Most A/B testing platforms incorporate some form of context into the logic that assigns a particular user or request to a particular feature or experience. This ensures that a particular user continues to experience the same variant across multiple requests. But what context you want to provide may depend on the type of application and the type of feature that you are testing.

For example, when you are testing a feature that is not dependent on user identity or behavior, such as the color of a button or the placement of a banner on a website, it may be appropriate to randomly assign users to the control or treatment group on each page load or request. This helps to ensure that the results are not affected by any systematic differences between users.

On the other hand, when you are testing a feature that is dependent on user behavior during a single session, such as the effectiveness of a product recommendation algorithm, it may be important to ensure that the user receives the same variant throughout their session. This helps to ensure that the user's behavior is consistent across the control and treatment groups, and that any differences in behavior can be attributed to the feature being tested.

Finally, when you are testing a feature that is dependent on user identity or behavior over time, such as the effectiveness of a personalized email marketing campaign, it may be appropriate to tie the variant to a particular email address or user ID. This helps to ensure that the user receives the same variant each time they interact with the product or service, and that any differences in behavior can be attributed to the feature being tested rather than user variability.

Throughout the Test Lab design process, the goal was flexibility. In the interest of flexibility, we introduce the user_id as part of the SDK client’s context to allow the developer to specify what they want to use to assign a particular experience to a user. As part of the client instantiation process, a default context is assigned, which includes a unique UUID assigned to the user_id property and the IP address of the incoming request assigned to the ip property of the context.
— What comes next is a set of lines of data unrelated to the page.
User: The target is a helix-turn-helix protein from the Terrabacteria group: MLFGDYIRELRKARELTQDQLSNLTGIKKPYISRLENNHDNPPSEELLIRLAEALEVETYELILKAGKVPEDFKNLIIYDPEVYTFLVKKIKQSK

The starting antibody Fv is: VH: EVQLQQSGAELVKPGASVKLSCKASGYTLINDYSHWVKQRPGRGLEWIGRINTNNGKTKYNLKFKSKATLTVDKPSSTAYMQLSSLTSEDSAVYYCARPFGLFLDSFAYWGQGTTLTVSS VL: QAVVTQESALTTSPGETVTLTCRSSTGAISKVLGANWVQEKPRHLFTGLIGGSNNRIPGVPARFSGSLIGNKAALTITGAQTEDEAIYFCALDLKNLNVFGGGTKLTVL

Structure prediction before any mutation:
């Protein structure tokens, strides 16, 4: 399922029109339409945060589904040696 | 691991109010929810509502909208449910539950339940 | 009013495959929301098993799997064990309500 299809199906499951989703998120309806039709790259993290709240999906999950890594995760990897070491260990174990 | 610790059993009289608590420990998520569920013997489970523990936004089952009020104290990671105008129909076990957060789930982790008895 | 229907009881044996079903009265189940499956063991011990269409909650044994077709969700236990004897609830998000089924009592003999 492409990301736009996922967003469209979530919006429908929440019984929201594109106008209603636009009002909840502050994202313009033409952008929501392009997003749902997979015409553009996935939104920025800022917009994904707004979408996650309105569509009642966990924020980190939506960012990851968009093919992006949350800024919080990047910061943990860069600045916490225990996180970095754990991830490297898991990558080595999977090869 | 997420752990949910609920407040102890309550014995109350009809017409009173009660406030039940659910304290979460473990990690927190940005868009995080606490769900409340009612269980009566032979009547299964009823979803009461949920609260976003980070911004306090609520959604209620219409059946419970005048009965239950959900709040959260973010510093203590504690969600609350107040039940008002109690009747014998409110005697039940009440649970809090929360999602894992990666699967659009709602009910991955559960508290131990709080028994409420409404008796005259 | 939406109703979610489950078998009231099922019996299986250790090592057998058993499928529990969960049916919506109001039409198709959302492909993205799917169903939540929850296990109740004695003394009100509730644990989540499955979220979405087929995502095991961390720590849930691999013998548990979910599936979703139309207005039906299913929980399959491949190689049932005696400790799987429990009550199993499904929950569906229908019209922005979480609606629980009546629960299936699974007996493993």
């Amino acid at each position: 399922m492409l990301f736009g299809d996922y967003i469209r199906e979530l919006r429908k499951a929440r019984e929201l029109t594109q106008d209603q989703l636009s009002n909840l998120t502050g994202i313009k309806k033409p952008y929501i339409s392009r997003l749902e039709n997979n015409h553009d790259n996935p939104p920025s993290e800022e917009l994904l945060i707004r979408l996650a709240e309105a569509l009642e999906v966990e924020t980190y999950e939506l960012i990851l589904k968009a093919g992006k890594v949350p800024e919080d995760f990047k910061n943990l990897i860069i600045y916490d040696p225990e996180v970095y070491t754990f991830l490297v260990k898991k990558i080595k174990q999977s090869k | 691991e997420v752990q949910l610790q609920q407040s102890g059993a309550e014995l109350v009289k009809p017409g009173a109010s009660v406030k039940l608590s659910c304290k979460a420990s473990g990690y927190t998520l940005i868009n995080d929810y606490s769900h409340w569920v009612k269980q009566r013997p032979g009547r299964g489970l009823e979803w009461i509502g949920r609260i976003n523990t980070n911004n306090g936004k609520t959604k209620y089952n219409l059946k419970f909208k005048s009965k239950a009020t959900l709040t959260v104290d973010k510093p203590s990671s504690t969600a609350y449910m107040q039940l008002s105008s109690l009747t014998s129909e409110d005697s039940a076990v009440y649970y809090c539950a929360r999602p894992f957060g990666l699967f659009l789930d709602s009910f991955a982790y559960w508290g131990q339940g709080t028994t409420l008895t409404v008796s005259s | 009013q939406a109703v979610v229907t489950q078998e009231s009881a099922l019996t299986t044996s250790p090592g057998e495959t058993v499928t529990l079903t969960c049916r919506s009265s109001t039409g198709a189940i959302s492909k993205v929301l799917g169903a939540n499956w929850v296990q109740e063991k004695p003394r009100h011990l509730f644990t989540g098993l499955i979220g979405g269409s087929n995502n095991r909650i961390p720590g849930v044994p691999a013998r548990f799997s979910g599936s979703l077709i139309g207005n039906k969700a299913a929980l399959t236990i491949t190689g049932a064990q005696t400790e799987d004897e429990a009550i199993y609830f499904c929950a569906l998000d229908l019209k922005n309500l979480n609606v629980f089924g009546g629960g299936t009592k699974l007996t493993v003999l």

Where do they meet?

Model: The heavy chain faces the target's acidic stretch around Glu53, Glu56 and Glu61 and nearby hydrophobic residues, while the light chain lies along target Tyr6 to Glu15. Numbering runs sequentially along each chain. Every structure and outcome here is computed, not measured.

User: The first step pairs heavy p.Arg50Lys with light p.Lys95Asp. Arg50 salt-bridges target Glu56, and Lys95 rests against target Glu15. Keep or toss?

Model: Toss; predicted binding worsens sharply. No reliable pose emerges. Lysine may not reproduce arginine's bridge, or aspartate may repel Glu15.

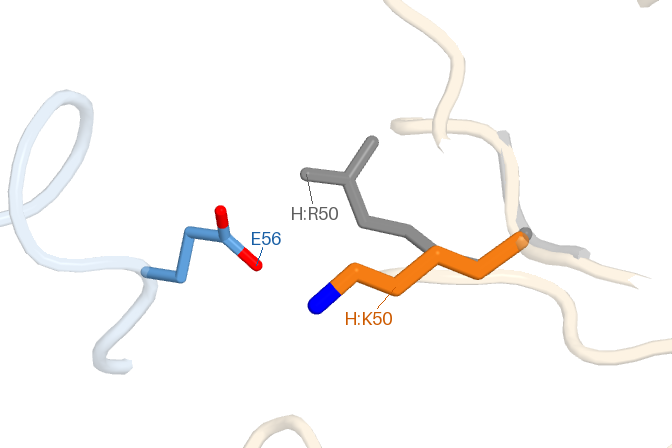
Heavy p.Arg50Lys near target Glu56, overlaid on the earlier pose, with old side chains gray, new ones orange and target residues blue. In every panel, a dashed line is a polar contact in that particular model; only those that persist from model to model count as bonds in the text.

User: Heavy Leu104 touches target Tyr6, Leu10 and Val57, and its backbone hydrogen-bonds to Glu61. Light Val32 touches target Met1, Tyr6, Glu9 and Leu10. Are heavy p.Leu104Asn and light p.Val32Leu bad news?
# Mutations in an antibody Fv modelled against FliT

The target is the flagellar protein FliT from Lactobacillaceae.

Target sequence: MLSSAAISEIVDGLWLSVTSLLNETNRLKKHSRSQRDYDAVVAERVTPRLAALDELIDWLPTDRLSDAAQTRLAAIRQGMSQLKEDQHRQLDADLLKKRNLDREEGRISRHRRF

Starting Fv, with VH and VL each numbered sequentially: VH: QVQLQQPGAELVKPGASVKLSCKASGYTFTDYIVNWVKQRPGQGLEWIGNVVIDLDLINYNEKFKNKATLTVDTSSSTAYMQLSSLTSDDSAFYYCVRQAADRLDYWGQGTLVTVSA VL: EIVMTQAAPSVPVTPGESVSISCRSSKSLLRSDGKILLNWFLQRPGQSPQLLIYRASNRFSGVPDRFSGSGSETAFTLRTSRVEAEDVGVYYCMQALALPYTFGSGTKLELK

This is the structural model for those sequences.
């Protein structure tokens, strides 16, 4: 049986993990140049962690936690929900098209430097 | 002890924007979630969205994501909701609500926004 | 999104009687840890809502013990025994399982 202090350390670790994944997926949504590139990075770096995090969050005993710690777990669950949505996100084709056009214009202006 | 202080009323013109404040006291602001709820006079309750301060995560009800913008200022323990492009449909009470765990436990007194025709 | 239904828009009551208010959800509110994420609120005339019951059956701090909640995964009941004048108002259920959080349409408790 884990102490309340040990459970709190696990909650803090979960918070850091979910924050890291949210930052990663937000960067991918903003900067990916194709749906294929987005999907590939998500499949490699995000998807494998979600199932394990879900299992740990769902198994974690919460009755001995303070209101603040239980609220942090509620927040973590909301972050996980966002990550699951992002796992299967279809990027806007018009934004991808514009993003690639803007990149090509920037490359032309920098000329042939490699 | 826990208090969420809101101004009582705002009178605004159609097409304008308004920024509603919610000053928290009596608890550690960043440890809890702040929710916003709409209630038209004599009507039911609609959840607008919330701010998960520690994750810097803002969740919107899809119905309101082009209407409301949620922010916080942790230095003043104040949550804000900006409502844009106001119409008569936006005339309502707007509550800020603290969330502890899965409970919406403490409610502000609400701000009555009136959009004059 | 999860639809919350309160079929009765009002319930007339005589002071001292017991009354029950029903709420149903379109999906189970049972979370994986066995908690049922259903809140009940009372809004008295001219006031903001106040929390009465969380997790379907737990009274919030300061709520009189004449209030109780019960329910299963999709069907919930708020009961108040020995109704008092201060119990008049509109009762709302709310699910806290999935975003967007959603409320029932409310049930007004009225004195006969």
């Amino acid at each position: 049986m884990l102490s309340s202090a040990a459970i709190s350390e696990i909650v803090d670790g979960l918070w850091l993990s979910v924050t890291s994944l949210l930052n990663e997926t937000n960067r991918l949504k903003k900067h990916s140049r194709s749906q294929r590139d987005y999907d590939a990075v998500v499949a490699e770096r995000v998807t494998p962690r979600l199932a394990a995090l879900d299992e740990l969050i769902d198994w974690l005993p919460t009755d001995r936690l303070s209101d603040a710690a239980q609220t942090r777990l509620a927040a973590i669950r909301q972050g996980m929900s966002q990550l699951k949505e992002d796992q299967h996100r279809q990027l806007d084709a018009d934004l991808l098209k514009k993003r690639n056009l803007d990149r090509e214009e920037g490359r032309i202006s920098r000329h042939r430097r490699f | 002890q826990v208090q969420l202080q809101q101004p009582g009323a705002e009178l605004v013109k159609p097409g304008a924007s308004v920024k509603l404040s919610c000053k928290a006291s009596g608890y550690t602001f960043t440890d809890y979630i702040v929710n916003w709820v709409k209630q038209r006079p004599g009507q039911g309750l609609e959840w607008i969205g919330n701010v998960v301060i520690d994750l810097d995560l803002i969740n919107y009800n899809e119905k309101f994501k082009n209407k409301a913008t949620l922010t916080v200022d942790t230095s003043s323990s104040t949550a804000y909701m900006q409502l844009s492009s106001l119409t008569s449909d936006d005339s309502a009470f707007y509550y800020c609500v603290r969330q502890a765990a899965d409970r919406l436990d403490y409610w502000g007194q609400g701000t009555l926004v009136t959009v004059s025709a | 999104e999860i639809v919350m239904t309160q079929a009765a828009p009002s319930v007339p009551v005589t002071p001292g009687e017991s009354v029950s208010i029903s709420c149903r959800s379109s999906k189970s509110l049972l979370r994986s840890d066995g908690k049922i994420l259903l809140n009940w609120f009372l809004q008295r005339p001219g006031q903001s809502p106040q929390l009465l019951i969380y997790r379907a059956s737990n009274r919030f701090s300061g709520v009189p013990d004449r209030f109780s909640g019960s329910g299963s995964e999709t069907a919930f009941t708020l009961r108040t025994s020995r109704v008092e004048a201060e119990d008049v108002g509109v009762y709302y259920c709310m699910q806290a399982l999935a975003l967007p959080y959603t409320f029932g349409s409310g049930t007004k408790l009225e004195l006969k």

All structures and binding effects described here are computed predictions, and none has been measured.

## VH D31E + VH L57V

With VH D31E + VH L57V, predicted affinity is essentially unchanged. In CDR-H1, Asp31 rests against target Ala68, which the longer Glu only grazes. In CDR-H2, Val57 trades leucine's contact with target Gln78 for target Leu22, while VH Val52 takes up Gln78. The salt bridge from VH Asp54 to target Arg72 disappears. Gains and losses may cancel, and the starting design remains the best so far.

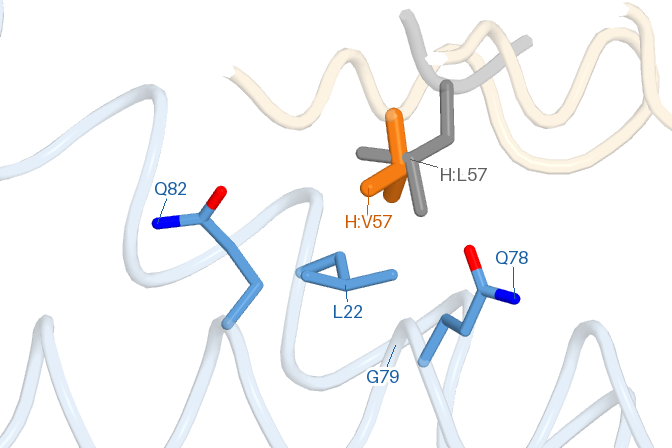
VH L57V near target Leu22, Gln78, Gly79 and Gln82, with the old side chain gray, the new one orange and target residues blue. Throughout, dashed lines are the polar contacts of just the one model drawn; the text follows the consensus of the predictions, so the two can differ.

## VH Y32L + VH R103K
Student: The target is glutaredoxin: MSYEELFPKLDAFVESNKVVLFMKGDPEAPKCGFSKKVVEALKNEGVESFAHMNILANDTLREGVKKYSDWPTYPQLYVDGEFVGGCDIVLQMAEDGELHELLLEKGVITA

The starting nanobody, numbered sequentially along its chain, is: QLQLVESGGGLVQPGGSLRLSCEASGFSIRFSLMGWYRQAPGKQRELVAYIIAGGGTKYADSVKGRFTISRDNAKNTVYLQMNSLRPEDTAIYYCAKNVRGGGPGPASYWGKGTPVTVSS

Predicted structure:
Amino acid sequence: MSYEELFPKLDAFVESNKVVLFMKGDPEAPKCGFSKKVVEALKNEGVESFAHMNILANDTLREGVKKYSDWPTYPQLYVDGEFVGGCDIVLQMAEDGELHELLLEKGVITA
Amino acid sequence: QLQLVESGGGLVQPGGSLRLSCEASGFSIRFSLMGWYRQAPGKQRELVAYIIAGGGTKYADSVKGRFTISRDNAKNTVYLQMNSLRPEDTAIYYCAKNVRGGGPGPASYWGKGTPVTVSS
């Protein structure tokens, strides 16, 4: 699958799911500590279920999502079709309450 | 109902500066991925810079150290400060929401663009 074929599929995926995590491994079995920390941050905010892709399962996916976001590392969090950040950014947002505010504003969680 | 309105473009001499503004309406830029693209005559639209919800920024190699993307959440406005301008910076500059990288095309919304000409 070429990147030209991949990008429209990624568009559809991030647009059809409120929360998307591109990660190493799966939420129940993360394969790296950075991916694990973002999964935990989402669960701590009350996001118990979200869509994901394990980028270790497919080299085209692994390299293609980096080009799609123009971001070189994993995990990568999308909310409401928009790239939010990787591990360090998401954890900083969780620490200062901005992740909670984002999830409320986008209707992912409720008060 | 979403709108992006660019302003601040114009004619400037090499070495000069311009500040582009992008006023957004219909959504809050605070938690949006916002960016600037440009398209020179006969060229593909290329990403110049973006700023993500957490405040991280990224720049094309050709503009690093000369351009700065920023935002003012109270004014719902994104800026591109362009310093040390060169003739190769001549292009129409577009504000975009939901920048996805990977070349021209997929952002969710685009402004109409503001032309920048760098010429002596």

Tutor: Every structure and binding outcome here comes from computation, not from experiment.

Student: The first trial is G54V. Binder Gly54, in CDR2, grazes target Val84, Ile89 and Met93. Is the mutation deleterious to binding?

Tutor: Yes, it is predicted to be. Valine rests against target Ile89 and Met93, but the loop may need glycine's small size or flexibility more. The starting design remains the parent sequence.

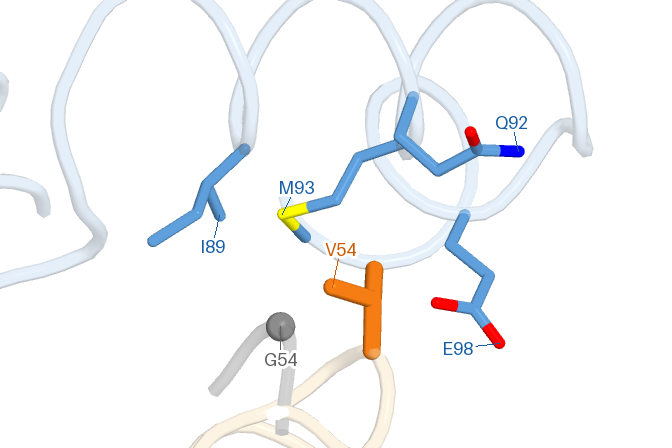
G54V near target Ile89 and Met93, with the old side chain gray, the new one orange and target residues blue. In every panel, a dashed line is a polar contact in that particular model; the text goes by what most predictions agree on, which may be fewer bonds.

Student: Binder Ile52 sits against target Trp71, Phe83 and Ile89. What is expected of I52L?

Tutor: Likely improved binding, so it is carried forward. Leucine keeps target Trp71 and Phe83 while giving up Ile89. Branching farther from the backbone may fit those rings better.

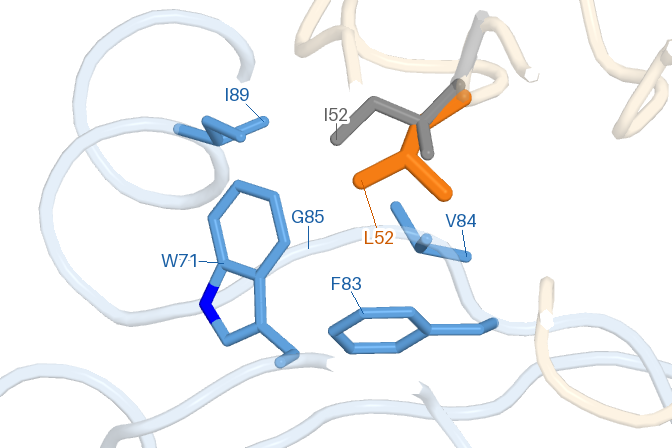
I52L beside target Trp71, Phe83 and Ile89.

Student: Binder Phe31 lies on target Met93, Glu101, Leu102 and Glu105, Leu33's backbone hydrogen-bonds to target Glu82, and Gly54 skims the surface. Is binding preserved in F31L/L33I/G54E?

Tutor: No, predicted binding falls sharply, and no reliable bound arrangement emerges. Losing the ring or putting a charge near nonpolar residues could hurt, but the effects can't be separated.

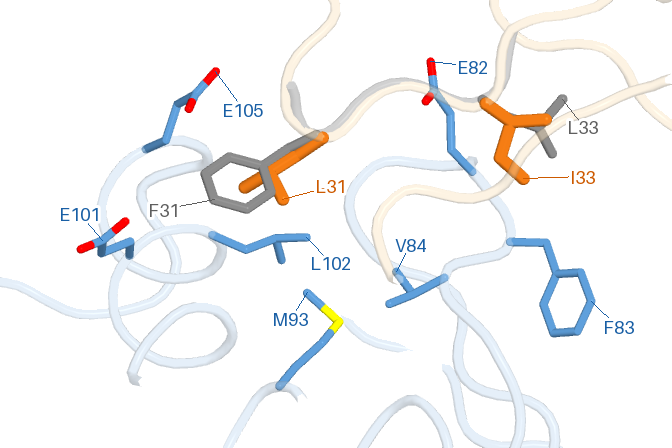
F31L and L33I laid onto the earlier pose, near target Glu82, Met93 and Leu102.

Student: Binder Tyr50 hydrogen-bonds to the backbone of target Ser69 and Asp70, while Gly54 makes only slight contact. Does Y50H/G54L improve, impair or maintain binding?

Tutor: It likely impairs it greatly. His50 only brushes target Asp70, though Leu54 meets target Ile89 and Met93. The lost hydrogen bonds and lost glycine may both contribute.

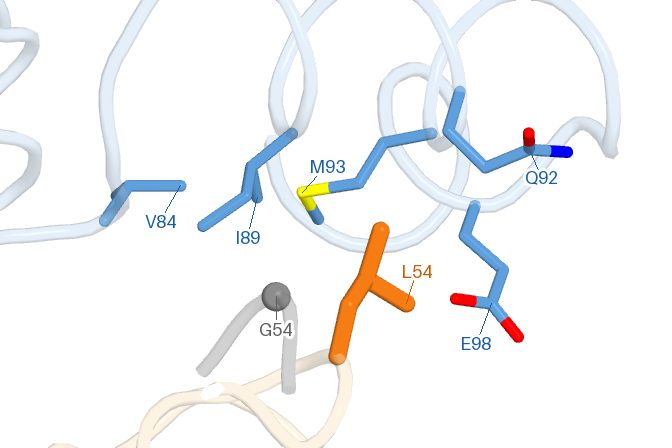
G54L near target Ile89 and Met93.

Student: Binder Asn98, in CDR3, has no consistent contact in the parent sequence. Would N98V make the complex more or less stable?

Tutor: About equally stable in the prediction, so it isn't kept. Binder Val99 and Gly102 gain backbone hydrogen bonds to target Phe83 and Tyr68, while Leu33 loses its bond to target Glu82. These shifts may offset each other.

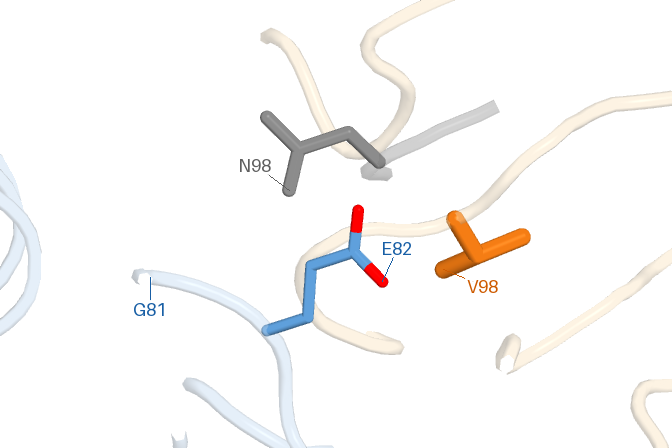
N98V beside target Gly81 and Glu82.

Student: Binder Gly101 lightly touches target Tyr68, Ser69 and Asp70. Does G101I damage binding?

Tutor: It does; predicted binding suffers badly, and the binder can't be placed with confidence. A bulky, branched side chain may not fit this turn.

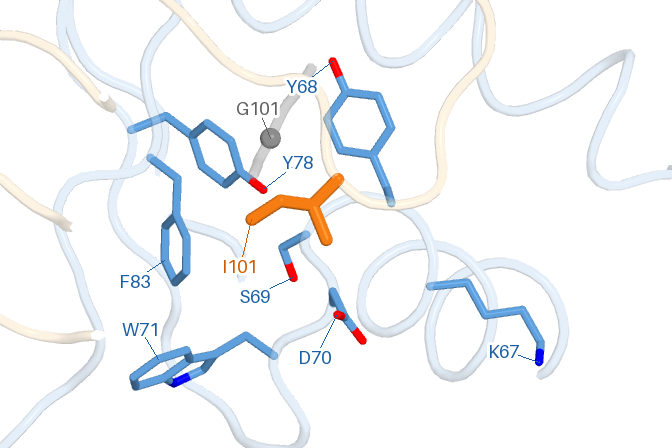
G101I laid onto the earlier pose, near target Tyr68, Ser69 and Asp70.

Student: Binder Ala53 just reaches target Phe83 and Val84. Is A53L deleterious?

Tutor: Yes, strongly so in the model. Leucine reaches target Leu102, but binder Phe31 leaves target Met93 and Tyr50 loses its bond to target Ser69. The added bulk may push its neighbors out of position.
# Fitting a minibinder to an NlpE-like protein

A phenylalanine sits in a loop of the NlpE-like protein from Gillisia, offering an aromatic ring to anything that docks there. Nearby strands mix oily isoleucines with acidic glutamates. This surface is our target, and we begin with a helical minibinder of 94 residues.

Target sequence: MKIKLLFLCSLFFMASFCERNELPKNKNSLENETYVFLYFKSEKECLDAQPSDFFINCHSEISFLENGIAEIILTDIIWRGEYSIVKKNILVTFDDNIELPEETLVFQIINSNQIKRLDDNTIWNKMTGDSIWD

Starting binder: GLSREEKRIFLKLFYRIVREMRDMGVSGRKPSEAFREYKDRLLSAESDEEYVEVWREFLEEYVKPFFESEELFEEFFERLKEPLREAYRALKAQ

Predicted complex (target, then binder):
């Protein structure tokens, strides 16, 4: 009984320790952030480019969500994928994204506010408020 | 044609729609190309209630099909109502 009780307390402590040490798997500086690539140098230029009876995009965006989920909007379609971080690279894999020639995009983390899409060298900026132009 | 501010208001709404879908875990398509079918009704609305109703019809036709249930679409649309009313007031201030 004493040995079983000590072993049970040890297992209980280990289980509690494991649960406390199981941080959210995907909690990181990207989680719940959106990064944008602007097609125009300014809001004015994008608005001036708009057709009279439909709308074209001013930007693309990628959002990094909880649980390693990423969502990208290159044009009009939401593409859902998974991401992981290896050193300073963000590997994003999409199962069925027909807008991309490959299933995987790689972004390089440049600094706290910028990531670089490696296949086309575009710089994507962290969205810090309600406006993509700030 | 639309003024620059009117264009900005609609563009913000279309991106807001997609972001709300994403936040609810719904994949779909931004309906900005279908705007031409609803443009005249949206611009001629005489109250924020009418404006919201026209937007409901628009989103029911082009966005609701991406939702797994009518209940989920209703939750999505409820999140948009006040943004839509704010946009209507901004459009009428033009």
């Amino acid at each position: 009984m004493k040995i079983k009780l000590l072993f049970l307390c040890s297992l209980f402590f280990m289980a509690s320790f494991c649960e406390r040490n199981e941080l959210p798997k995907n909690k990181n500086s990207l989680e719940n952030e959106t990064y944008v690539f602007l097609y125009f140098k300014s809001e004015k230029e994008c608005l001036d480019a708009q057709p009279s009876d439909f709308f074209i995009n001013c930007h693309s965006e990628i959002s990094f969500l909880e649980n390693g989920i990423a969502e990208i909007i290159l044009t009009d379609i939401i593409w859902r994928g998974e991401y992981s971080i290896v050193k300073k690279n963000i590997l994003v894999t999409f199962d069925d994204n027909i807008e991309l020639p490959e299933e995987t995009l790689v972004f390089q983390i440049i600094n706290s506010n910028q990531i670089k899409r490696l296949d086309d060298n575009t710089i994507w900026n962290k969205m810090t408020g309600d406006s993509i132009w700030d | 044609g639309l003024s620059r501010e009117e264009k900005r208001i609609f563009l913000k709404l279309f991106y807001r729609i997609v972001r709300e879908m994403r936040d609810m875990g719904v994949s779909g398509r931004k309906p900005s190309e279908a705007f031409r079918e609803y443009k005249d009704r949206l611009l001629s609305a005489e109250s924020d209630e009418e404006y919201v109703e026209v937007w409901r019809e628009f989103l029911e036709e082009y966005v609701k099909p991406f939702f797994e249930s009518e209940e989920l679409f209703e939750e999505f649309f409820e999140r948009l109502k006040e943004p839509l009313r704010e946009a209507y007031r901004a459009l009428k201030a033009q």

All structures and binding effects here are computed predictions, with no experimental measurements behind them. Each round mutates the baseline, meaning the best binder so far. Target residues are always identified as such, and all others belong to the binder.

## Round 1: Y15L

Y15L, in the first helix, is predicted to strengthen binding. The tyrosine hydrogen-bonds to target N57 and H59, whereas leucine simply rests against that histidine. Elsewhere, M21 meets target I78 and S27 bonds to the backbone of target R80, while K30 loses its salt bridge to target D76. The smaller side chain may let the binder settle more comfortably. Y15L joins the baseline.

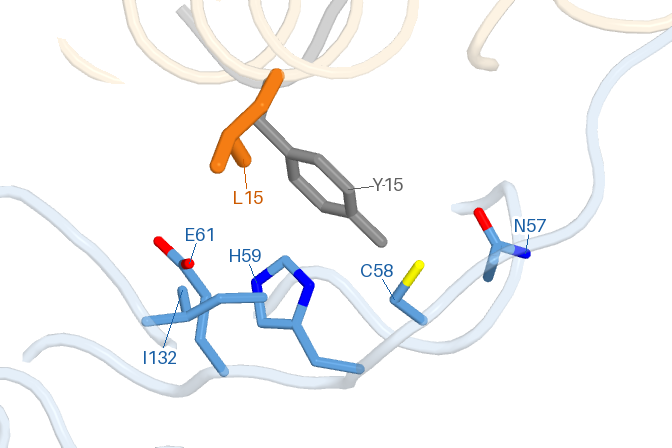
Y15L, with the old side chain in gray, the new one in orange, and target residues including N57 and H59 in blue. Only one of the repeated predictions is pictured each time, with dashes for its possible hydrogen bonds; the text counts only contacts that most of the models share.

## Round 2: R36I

If the developer wants this randomly generated UUID to be used to evaluate the feature(s) for the request, then the default context can be used. Otherwise, the developer has the opportunity to update the context using the update_context method, passing a new value to the user_id and/or ip properties. As long as it is a unique string, the user_id can represent a random value, a session identifier, or any other identifier that meets the needs of the experiment.

The value that is assigned to the user_id is then used to evaluate the feature. Since the assignment logic is deterministic, every time a feature is evaluated with a particular user_id, it will return the same value. So the value chosen for the user_id will determine the feature assignment in the application.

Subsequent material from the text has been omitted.